Complications / Issues
Sleepwalking does not directly pose any health concerns. However, accidents may happen as the Sleepwalker attempts to perform actions without the control of their conscious mind. If the sleepwalker commits a criminal offence while asleep, or while they claim they were asleep, then a defense of automatism may be available to them, allowing them to get away with lesser or no charges. A common myth surrounding this disorder is that one should never wake sleepwalkers while they are engaged in the activity. In truth, there is no implicit danger in waking sleepwalkers, though the subjects may be disoriented or embarrassed when awakened. The danger lies not in the fact that something might happen to the sleepwalker, but to the individual doing the waking, as occasionally the sleepwalkers get aggressive when interrupted.
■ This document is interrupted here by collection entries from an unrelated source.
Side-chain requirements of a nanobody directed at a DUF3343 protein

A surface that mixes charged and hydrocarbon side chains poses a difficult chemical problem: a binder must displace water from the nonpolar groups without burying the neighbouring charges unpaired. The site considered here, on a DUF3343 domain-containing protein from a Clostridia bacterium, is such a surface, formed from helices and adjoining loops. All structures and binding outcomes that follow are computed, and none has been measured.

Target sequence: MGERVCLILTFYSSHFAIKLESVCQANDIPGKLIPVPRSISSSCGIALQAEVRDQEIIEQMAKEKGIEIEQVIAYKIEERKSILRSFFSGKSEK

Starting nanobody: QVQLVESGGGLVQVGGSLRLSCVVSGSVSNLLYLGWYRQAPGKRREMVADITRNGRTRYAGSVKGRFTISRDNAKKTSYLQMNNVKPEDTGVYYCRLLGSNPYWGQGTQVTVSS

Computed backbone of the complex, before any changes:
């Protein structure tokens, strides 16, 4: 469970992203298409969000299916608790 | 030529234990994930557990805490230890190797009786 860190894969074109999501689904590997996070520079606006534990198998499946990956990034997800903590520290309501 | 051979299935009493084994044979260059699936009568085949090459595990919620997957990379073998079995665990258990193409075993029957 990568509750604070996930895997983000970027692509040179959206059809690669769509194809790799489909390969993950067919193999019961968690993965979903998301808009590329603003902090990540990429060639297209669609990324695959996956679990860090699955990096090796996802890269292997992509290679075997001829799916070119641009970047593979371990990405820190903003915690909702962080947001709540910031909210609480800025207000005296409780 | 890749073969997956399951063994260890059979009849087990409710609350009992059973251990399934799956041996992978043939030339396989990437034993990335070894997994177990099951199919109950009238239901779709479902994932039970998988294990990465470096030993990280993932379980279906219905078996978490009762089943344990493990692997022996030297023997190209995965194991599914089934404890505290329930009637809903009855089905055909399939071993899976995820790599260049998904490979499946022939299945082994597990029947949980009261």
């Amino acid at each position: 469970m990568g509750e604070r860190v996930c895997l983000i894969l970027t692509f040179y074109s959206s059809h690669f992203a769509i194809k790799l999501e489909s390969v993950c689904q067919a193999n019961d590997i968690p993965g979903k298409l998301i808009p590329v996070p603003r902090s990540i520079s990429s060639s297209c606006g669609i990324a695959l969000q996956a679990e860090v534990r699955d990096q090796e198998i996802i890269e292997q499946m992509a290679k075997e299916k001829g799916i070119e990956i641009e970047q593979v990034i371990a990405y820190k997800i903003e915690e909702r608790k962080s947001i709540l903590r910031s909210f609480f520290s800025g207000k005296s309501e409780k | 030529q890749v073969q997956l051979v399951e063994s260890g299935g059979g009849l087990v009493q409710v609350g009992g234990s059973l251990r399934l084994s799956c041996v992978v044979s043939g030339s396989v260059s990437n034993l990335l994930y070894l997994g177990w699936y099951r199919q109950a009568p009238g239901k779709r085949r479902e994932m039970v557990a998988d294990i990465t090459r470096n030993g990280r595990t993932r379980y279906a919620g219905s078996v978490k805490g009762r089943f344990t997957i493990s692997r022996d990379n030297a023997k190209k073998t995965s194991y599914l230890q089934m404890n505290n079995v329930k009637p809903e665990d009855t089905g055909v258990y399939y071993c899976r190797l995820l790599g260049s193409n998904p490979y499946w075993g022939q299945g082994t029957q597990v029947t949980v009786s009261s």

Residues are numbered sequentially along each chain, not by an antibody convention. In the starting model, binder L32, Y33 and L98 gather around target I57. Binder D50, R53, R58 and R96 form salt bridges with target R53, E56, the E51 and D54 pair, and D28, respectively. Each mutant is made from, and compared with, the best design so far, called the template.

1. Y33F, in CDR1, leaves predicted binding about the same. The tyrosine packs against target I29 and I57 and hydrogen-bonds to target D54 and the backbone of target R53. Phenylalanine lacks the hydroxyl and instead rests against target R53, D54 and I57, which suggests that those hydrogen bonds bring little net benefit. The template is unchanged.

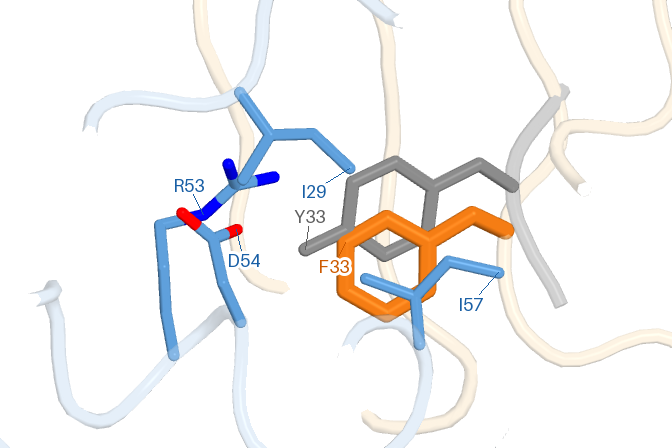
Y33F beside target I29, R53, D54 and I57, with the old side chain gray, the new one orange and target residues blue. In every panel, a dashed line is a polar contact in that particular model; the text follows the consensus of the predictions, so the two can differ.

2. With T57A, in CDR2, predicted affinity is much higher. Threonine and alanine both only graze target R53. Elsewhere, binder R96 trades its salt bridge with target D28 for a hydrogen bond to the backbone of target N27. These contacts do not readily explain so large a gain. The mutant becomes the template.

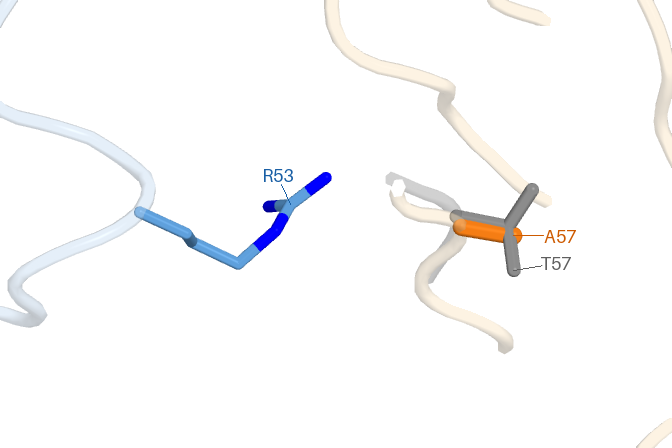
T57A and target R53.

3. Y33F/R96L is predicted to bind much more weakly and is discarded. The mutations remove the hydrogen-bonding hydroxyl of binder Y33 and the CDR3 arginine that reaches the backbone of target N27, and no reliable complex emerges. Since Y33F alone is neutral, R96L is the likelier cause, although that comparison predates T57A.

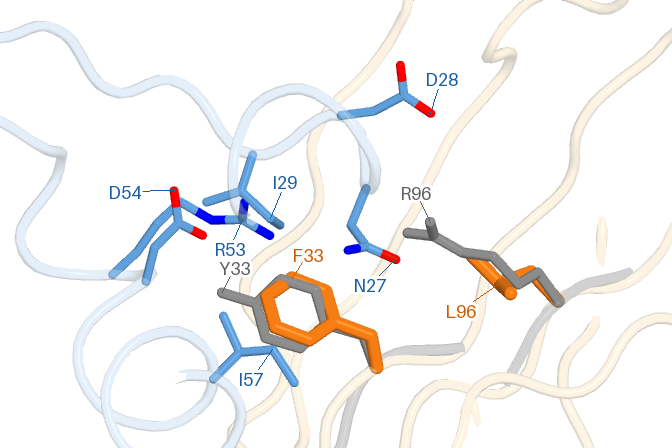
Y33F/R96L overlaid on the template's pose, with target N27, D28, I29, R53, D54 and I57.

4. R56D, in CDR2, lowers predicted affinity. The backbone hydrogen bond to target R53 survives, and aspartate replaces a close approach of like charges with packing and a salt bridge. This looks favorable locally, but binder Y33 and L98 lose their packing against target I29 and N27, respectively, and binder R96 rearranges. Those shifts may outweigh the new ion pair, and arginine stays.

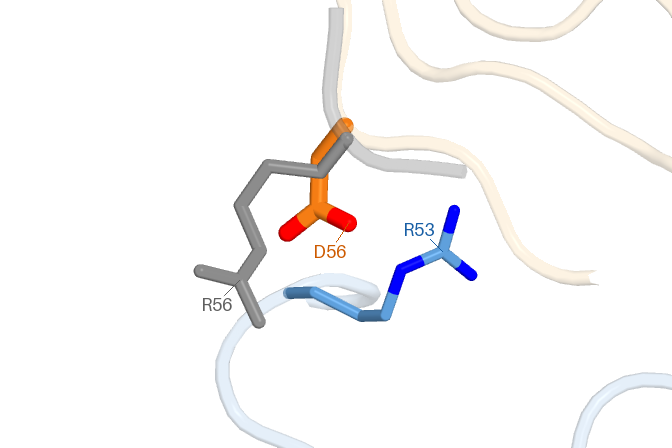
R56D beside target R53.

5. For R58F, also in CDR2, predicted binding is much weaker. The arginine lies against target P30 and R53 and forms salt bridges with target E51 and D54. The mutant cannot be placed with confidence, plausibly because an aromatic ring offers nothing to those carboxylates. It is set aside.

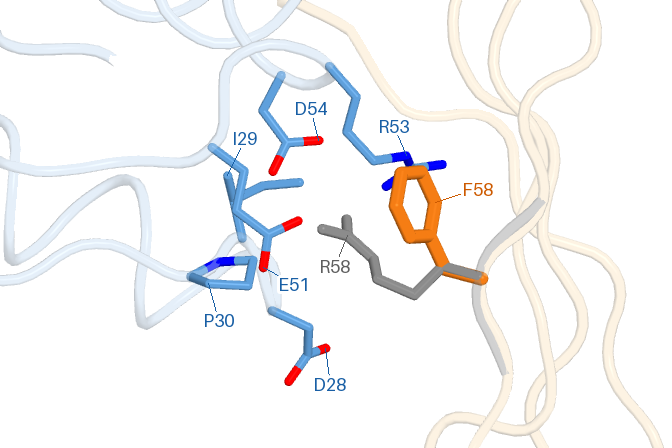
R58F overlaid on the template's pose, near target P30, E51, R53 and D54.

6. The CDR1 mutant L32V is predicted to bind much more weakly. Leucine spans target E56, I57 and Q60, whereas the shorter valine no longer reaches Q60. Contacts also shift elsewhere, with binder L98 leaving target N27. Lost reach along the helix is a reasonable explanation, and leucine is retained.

Although the majority of the time, nothing happens, it is not unheard of for assaults or even homicide to occur (though the latter is extremely rare). However sleepwalkers are much more likely to endanger themselves than anyone else. When sleepwalkers are a danger to themselves or others, (for example, when climbing up or down steps or trying to use a potentially dangerous tool such as a stove or a knife), steering them away from the danger or even waking them is advisable. It has even been reported that people have fallen out of windows while sleepwalking and died as a result.
Treatment
Treatment for Sleepwalking is often unnecessary, especially if episodes are infrequent and uncomplicated. Safety issues are of prime importance for someone who sleepwalks and to others who are involved with managing the condition. The following measures are usually recommended: - Locate the bedroom on the main floor, if possible. - Lock the windows and cover them with large, heavy drapes. - Keep the floor and room clear of potentially harmful objects. - Remove any hazardous materials and sharp objects from the room and secure them in the house. - Stay on the first floor when visiting others and when sleeping at a hotel. Medication may be used to treat Sleepwalking sufferers, especially where episodes are violent, injurious, frequent, or disruptive. Therapy usually consists of the following class of medications: - Benzodiazepines: These drugs suppress muscle contractions and assist people in staying asleep. Diazepam, Alprazolam, or other tricyclic antidepressant may be used. Among other things, these drugs inhibit chemical processes associated with sleep regulation, which, depending on the patient, may result in effective treatment and fewer sleepwalking episodes. Please Note: Benzodiazepines are also used to treat Periodic Limb Movement Disorder (PLMD) and Restless Leg Syndrome (RLS). Biofeedback and hypnosis have also been used effectively with some sleepwalking sufferers.
Prevention
The best way to prevent or reduce the onset of the symptoms and complications of Sleepwalking is for the sufferer to work with their doctor so that the causes can be treated, removed, or reduced. In addition, various simple safety measures may also recommended to protect those who sleep walk and their partners / families. See section 4.15.5 Treatment above.